La Cour des comptes préconise par ailleurs de faire du supplément de loyer de solidarité (SLS) – majoration de la quittance appliquée aux locataires très au-dessus des plafonds de ressources – un instrument de mobilité, en abaissant son seuil de déclenchement, en limitant les exemptions et en affichant clairement le niveau de ressources pour lequel le coût global du logement social atteint le niveau du marché. Là encore, les Hauts Magistrats financiers sont plutôt en phase avec le gouvernement. La loi relative à l’égalité et à la citoyenneté a en effet limité les possibilités de dérogations aux règles du SLS et modifié son plafonnement.

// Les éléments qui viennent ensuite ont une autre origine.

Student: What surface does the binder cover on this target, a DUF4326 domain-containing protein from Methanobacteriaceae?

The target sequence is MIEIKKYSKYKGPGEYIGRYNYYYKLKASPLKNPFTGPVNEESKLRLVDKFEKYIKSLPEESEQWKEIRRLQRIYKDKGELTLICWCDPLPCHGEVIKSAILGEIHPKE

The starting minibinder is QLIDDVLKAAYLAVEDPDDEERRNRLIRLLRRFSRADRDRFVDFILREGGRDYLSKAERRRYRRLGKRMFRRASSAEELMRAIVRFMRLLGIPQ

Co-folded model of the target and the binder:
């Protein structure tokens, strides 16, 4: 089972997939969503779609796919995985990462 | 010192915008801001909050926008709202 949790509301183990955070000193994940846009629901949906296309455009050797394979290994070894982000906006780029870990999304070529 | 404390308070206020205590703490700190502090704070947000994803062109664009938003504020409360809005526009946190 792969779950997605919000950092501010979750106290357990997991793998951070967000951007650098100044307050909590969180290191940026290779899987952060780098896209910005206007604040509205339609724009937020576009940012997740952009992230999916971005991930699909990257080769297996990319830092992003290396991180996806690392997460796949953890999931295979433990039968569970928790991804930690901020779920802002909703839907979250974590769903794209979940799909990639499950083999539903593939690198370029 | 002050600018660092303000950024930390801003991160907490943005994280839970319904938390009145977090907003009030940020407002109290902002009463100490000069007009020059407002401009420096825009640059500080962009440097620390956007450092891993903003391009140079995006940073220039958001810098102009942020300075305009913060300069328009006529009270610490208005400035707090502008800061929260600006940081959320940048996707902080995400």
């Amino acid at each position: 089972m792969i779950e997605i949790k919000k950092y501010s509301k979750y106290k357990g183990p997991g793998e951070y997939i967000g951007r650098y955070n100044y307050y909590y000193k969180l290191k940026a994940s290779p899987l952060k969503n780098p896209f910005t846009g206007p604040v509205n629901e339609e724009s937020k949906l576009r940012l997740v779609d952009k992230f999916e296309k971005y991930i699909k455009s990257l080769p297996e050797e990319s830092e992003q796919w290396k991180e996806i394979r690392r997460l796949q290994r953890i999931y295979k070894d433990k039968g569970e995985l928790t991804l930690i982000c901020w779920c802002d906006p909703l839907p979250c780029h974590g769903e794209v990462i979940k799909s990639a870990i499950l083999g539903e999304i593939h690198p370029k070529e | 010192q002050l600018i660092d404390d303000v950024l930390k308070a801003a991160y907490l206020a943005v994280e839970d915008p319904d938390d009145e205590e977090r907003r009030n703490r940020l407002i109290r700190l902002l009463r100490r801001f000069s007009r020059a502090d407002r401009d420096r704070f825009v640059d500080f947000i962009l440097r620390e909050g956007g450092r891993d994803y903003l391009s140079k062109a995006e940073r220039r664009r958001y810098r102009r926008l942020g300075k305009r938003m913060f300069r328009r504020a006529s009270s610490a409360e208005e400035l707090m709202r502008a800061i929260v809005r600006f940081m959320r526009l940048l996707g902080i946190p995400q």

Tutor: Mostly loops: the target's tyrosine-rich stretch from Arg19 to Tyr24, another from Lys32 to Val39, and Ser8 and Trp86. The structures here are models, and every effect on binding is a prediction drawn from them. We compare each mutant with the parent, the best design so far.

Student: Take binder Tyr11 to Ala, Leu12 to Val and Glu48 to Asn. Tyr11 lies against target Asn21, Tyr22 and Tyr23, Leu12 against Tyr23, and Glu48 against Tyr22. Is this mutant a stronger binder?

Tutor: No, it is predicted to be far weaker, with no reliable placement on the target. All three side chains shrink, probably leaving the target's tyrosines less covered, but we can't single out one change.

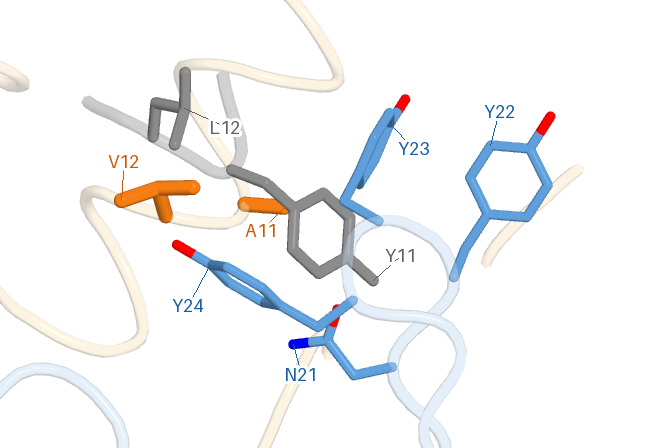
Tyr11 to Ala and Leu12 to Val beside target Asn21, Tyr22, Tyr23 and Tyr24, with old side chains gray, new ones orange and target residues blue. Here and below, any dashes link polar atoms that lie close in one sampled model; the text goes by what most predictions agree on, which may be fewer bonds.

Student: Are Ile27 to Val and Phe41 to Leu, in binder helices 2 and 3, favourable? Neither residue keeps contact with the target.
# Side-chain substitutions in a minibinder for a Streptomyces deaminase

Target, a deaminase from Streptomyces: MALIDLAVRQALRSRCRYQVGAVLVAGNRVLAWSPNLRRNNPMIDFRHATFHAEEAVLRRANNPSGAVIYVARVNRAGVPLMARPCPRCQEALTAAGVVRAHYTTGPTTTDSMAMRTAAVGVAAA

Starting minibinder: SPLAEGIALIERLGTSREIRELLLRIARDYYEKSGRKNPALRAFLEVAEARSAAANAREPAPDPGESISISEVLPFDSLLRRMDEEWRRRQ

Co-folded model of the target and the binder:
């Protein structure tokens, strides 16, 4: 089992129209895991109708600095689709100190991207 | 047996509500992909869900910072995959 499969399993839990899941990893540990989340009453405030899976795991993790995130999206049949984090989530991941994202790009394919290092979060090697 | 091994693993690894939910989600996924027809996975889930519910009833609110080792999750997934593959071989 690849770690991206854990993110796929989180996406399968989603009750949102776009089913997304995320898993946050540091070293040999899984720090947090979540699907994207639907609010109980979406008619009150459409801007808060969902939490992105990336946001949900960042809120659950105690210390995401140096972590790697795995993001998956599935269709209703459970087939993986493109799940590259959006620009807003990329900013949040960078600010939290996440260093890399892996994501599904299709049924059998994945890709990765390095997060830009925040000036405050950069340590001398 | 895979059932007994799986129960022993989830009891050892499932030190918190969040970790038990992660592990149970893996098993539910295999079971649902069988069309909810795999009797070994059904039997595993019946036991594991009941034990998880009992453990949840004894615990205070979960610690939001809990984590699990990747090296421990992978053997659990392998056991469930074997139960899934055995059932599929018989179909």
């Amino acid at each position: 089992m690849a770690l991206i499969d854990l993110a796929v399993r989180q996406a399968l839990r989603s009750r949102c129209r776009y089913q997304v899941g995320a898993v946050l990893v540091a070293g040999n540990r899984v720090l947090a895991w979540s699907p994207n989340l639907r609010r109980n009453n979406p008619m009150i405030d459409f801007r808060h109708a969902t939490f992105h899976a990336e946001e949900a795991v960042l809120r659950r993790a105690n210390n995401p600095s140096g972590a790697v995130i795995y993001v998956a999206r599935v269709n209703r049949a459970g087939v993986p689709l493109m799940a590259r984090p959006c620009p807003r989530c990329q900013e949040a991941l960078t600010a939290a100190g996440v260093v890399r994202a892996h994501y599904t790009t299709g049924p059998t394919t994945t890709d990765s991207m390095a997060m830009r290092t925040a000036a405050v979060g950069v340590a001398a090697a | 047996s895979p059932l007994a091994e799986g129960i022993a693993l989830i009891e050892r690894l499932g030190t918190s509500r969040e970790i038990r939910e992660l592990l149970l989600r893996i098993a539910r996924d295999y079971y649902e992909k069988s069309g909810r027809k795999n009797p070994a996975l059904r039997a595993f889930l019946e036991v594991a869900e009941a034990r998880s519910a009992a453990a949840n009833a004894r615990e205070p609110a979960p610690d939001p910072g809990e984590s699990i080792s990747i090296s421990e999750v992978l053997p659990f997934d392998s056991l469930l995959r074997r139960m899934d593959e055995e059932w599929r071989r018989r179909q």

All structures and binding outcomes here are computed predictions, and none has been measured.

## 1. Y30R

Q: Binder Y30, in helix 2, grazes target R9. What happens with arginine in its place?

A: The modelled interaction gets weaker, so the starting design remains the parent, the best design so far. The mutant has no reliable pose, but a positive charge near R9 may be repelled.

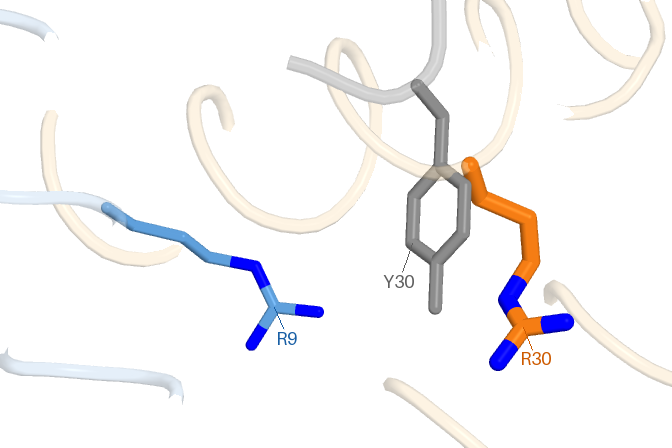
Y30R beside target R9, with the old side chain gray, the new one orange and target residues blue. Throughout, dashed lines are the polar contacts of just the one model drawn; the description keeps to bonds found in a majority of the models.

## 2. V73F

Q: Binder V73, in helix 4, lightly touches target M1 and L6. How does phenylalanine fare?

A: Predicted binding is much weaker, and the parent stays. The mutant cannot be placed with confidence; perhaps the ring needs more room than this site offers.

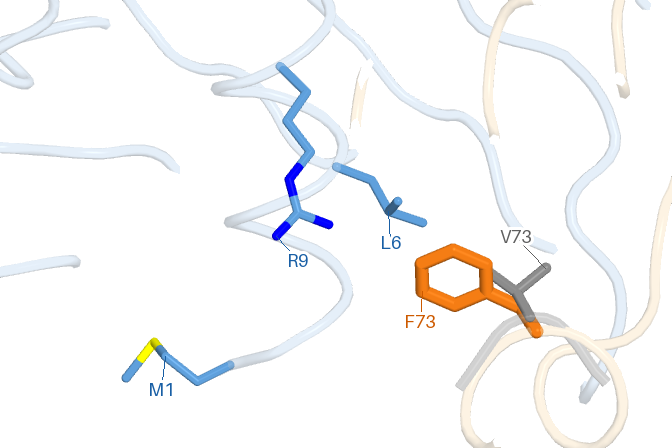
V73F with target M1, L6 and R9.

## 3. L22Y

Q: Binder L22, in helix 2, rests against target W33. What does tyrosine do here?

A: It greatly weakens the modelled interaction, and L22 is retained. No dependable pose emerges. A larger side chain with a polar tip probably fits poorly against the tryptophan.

Enfin, le rapport recommande d’introduire dans les zones tendues des baux à durée limitée et de subordonner leur renouvellement à un réexamen de la situation des ménages, basé sur les ressources des locataires. Pour Bernard Cazeneuve, « si cette recommandation vise à déclencher la perte du droit au maintien dans les lieux dès le dépassement du plafond de ressources atteint, sa mise en œuvre s’avérerait délicate et introduirait de grandes difficultés pour les ménages concernés car les ressources des locataires ne sont pas nécessairement linéaires ».